Jane vit cette séparation comme un vrai drame, mais sa décision est prise. « Il nous a pardonné à toutes de l’avoir quitté, aussi bien à Bardot qu’à moi, dira Jane plus tard. Il était très fidèle, il avait décidé de faire une image de nous que personne ne toucherait, une sorte de perfection.»
Ils resteront une inspiration constante l’un pour l’autre.
1 Dans la mythologie grecque, le sculpteur Pygmalion tombe amoureux d’une statue d’ivoire à laquelle il donne vie. Ce sera Galatée.
2 Extrait de la chanson Je t’aime moi non plus.
3 Nom d’une prestigieuse enseigne de restaurants.
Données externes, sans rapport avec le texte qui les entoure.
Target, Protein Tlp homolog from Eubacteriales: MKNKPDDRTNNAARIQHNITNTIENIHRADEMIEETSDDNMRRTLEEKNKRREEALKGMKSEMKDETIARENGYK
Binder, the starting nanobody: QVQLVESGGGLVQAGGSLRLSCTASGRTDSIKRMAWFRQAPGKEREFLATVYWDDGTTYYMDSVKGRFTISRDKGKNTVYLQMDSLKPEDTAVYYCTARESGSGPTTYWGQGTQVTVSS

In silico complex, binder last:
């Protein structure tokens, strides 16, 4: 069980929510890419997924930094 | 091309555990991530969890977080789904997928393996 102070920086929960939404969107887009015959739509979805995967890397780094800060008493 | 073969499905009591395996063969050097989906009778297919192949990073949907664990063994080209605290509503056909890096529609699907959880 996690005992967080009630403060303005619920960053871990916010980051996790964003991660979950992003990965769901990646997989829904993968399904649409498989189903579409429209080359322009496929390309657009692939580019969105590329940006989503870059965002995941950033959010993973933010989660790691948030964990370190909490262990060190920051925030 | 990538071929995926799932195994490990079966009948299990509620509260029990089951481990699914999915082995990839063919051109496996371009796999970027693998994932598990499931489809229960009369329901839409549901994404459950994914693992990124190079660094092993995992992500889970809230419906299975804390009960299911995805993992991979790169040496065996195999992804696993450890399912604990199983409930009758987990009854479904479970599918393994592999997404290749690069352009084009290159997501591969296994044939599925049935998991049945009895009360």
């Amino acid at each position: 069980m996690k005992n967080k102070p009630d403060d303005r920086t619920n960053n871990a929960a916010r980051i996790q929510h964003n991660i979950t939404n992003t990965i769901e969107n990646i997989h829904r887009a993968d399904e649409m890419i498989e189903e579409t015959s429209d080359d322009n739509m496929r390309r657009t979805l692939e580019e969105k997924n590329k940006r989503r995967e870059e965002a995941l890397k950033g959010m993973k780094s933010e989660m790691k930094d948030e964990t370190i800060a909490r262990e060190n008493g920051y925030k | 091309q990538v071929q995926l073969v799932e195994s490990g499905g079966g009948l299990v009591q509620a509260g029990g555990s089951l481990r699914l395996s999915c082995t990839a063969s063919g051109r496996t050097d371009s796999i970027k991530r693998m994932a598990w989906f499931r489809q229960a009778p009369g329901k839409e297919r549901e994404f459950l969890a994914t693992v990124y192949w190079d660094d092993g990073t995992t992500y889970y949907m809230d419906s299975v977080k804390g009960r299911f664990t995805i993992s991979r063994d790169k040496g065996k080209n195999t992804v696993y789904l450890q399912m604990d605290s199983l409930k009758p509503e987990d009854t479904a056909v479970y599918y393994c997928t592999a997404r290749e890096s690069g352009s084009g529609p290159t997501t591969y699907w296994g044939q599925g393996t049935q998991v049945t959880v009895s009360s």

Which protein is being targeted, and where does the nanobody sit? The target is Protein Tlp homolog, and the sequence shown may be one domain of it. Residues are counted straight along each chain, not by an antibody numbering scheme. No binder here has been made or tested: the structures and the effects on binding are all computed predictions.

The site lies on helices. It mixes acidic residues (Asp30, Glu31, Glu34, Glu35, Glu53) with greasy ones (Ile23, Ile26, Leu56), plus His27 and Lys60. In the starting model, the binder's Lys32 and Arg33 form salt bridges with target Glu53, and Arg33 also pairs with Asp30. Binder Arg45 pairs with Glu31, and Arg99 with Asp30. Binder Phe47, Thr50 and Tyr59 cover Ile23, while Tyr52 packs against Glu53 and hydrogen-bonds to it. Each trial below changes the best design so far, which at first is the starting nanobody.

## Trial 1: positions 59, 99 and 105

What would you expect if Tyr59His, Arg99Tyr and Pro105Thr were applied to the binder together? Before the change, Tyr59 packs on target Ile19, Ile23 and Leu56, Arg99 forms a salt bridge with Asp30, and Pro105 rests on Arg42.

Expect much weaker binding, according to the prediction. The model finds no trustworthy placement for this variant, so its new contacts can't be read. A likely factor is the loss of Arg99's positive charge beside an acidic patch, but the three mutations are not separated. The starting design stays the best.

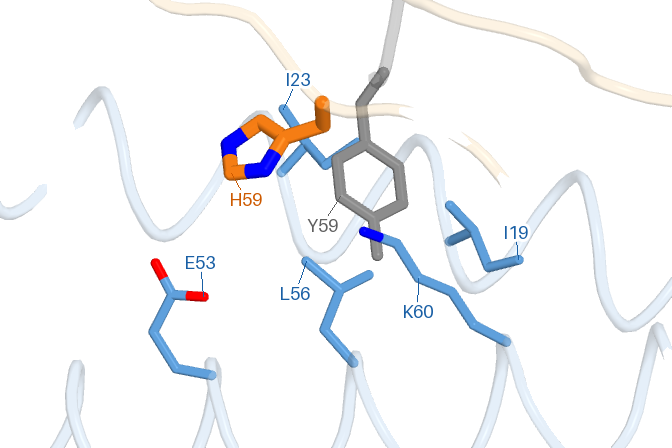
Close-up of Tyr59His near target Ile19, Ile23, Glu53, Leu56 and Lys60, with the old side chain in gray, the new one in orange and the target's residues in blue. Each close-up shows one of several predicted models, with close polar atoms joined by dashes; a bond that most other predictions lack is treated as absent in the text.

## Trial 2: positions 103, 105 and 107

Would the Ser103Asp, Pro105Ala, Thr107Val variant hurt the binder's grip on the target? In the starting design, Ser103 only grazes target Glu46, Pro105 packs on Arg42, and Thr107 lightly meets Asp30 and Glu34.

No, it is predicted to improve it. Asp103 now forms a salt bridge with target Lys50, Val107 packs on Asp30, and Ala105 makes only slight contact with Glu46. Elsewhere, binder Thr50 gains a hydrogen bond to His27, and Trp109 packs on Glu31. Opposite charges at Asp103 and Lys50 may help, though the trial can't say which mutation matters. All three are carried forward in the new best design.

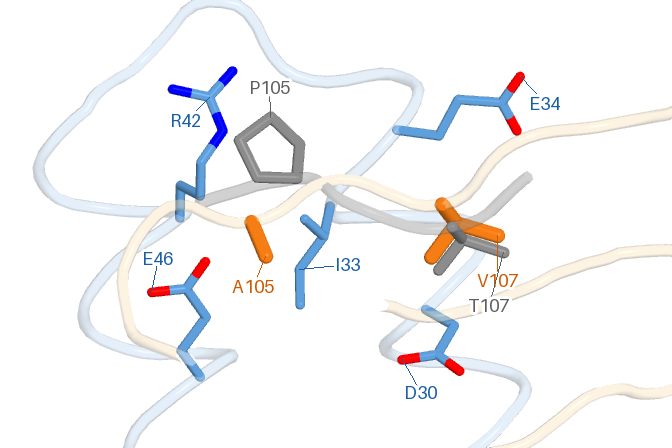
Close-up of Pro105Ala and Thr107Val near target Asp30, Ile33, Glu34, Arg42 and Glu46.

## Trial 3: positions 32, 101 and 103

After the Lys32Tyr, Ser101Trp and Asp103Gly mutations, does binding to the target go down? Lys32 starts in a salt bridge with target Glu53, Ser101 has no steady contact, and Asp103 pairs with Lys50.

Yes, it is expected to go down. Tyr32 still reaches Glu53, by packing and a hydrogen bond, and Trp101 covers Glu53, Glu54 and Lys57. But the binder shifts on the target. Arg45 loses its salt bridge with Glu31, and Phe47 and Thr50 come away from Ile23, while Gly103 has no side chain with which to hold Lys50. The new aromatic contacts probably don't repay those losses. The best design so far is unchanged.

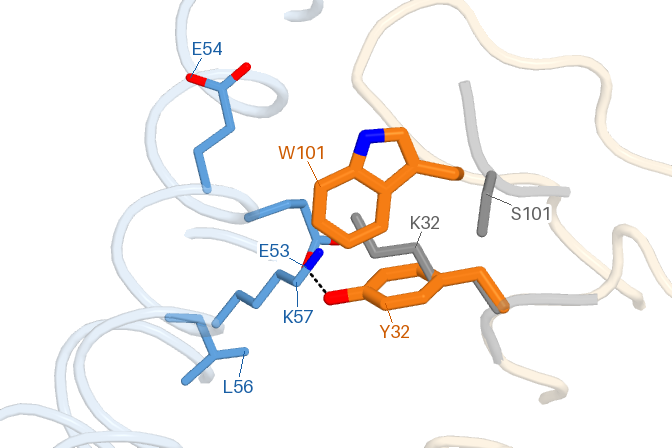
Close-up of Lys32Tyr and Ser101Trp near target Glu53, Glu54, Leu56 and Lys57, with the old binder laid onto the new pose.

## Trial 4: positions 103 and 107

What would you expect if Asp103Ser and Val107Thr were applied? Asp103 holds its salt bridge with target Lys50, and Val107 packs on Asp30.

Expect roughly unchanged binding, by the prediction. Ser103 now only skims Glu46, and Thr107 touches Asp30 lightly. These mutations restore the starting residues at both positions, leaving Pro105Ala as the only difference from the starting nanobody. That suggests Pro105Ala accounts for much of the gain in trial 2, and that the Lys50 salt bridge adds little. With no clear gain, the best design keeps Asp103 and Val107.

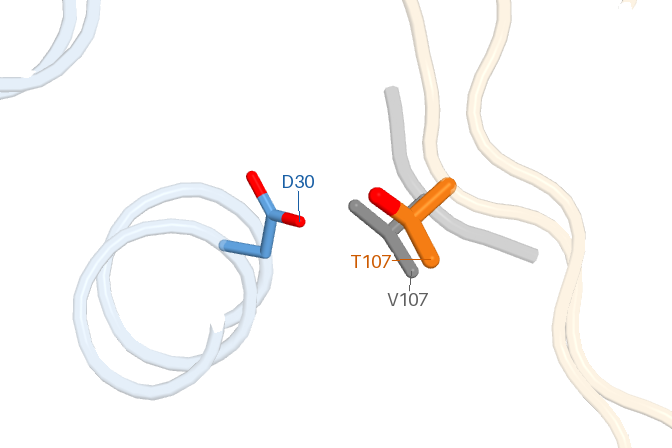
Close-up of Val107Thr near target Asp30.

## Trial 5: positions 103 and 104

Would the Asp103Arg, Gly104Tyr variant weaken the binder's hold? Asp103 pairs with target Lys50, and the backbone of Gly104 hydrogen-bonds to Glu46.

4 Délibérément, volontairement, exprès.
5 Organisé la rencontre.
6 Provocation.
7 Régine – chanteuse française née en 1929. Elle ouvre à Paris une boîte de nuit fréquentée par Françoise Sagan, qui lui assurera sa notoriété de « Reine de la nuit ».
8 Maria Callas (1923-1977) – célèbre cantatrice soprano d’origine grecque. Elle marqua profondément l’opéra du XXe siècle.
9 Brigitte Bardot, Initials B.B., op. cit.
10 Marché aux Puces – marché où l’on vend toutes sortes d’objets d’occasion.
11 Ce modèle de chaussures plates, à lacets, confectionnées dans un cuir souple et doux (appelées Derbys, de la marque de chaussons de danse Repetto) est de nouveau à la mode en France.
12 François Truffaut (1932-1984) – réalisateur de cinéma. Il fait partie du groupe de cinéastes, dits de la Nouvelle Vague.
13 Prendre la poudre d’escampette – s’enfuir.
14 François Jouffa, Secrets de chansons, Hors Collection, 2000.